Because of the rule to pick every fifth one, I had to miss the "Golden City" geode, which is one I use when I feel especially accomplished, and "Hazy Mars" which is for anxiety and uncertainty about the future. This is "Meadowlands" whose description is "que te quiero verde" -- "how much I want you green," a line from one of Federico Garcia Lorca's best known poems, which is about the impossibility of desire, but that's not what it means here. Here, it's about fecundity and late winter (which is the greening time of year where I live).
This geode has a mimulus in it. Mimulus is a genus of funny-faced little California wildflowers. Some of them are yellow and orange sticky monkey flowers which grow on waist-high bushes and can cover whole hillsides of disturbed earth and bloom from midspring into fall. This one is a bright pink Death Valley one that grows very low to the ground.
I had to skip the cat's-eye and the wave geodes. The cat's-eye looks angry but I don't think it especially means anger to me. I think it's more about alertness. The wave is the one I use for grief and allied emotions.

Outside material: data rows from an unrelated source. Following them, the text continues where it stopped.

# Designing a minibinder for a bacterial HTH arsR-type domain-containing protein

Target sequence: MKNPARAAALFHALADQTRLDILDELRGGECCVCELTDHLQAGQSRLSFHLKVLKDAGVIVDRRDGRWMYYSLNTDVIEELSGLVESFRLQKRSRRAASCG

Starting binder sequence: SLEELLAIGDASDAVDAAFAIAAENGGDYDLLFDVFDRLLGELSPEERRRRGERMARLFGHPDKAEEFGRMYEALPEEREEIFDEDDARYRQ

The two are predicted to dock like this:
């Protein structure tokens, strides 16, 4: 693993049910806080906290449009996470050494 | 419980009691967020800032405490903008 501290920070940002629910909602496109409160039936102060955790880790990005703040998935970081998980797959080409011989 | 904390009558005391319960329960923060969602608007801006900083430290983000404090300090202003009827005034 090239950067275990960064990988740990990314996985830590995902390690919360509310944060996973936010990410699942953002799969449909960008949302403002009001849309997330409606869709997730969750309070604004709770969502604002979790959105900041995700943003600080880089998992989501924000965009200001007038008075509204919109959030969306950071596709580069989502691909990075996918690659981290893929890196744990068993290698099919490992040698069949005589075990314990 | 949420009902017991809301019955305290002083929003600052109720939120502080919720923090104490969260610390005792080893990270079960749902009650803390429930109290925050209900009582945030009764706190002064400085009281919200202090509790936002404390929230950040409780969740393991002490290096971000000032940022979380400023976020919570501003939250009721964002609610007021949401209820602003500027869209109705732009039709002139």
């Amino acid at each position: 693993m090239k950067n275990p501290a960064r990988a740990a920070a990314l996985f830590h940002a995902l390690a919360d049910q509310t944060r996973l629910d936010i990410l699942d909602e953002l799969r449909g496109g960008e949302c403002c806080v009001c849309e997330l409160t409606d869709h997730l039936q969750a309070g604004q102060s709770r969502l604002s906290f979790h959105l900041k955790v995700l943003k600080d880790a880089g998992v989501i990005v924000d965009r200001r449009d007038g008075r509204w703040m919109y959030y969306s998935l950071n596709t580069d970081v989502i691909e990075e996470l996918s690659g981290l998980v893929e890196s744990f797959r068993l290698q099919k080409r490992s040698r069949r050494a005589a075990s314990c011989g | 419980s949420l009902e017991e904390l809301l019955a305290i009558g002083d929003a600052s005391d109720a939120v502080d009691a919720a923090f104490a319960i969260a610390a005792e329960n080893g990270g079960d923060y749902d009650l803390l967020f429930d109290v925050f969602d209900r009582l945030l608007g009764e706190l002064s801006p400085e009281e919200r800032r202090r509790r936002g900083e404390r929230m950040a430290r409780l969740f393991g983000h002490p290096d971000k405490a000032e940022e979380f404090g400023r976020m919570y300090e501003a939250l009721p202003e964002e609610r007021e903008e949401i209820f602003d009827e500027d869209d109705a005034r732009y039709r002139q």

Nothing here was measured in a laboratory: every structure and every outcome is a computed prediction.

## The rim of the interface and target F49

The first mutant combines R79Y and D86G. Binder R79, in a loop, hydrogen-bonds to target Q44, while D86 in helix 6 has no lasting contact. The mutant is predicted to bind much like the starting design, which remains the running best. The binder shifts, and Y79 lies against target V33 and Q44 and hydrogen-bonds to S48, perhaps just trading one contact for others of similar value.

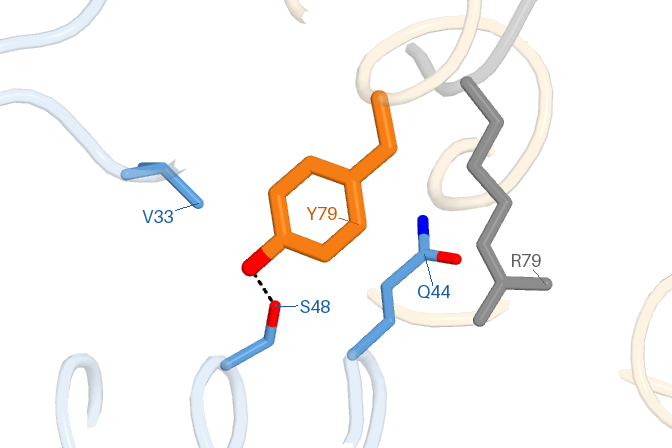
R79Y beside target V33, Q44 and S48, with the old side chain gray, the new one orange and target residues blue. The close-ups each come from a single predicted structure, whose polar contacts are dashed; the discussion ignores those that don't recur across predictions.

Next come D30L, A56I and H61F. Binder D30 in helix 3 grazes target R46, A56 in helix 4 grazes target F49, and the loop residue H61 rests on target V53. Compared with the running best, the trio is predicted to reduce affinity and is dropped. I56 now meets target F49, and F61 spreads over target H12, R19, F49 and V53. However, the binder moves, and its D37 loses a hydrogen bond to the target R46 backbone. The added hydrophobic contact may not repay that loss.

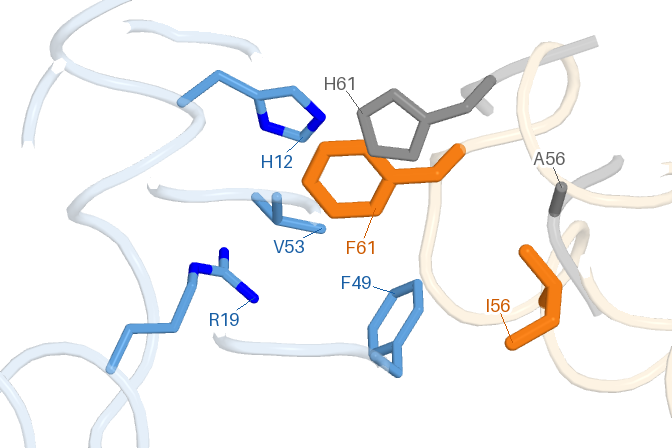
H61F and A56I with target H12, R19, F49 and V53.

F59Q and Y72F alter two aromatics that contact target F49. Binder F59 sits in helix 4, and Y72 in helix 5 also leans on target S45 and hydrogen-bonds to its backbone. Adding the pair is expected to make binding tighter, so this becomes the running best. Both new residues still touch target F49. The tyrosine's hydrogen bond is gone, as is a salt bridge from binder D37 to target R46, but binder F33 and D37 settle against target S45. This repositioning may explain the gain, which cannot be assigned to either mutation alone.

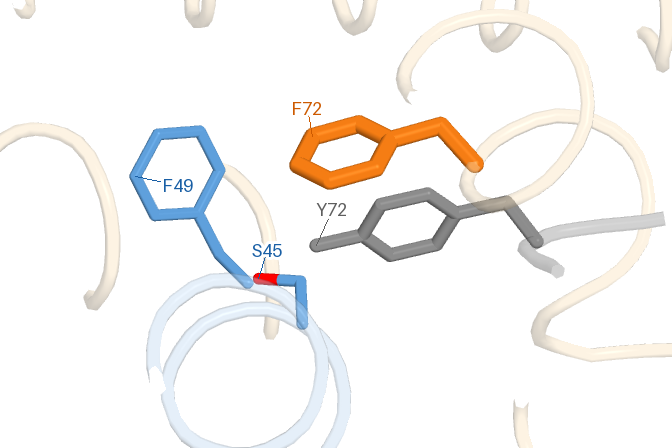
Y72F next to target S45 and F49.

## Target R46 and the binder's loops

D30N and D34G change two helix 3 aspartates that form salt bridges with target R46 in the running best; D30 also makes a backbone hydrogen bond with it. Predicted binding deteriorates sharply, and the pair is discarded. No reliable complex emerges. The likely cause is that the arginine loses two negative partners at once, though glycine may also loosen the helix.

This is a picture of Shawnadithit, Truganini, and Ishi, the stars of my story "Tasmanian Flower Basket" and all supposedly the last of their kind. Each of them spent their final days demonstrating their lost ways of life for the people whoi had exterminated their people. And it turned out that none of them really were the last ones, but I have yet to figure out what that means.
I cheated and skipped the genderfuck one because I explained it recently (it's from a wall in Berlin). This one will be my default until I make a new geode or something: it's me, standing next to Bertolt Brecht. I imprinted on Bertolt Brecht when I was really quite young -- ten? nine? -- because KPFA used to run Lotte Lenya singing bits of Brecht and Weil and there was some of his work around the house. Later I discovered his poetry. At the park where this statue sits, there are gauzy banners printed with his poems. They hang at person level, like Japanese door curtains, and you can walk right into the poems. My favorite one is there: "To Posterity." There's a photo or three of me wrapped in it, but not something that would make a good icon.
on another front, I got to sleep at around three this morning because of a combination of reading a stupid novel in the parking lot of the Watsonville KMart where I had gone looking for storage cube things for Frank and coming home and playing a stupid video game.